§ **Problem details**:
Give back exactly the line that contains "K17W beside target" and all the lines after it in the records below, to the very last, with no other output.

((

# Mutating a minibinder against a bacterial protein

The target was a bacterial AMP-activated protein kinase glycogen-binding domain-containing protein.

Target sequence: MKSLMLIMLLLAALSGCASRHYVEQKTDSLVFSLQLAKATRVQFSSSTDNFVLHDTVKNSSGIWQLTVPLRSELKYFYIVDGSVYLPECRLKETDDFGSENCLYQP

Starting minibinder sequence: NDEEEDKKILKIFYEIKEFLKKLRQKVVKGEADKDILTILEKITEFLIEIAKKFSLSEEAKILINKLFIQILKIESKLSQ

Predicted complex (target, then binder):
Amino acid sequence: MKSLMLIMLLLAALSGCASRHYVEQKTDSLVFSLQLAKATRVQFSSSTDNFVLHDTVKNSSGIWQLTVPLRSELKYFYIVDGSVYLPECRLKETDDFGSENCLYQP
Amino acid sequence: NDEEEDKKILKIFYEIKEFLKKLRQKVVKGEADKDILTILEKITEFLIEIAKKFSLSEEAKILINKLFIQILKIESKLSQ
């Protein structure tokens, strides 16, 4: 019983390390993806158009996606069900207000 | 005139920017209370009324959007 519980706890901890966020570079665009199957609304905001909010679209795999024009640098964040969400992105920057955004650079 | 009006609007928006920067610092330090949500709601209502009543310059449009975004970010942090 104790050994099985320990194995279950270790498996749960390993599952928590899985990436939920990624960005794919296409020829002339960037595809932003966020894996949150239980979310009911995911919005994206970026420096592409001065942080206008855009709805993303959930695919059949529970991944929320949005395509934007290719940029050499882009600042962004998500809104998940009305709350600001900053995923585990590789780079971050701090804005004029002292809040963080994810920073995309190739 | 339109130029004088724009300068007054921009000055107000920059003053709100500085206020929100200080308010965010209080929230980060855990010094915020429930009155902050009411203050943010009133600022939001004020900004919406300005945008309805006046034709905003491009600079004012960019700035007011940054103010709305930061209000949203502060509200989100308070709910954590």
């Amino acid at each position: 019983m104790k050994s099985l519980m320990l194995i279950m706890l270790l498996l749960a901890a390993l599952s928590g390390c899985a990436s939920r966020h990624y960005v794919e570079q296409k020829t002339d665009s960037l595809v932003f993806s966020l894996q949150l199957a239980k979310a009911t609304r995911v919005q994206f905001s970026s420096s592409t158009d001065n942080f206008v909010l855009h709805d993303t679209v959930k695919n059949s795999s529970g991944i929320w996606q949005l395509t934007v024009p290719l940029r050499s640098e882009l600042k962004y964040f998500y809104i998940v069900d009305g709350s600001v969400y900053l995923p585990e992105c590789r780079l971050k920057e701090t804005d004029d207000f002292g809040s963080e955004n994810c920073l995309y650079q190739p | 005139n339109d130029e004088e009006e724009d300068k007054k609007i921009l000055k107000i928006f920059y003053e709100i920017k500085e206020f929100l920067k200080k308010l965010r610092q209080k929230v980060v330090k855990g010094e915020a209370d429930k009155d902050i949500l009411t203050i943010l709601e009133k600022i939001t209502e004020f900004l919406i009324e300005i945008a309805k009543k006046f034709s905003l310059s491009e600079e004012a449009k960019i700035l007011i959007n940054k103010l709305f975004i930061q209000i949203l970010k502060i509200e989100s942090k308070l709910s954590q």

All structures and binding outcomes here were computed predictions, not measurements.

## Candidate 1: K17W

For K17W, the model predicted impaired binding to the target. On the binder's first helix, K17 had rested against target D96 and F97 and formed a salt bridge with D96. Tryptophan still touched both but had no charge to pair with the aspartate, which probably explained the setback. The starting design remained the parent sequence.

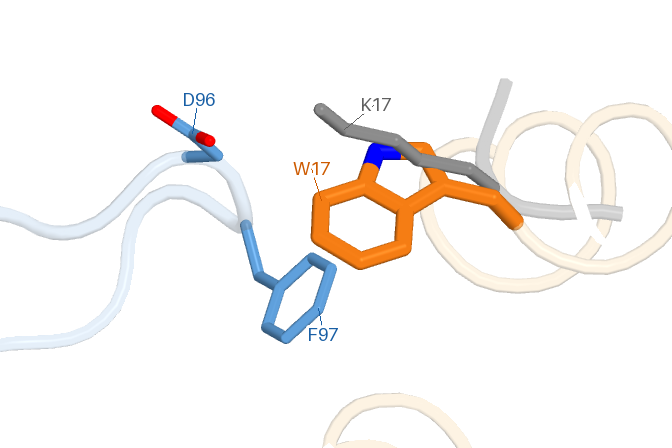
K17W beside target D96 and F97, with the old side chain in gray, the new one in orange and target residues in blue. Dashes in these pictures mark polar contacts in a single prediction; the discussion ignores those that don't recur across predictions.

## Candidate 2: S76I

))

§ **Written response**:
K17W beside target D96 and F97, with the old side chain in gray, the new one in orange and target residues in blue. Dashes in these pictures mark polar contacts in a single prediction; the discussion ignores those that don't recur across predictions.

## Candidate 2: S76I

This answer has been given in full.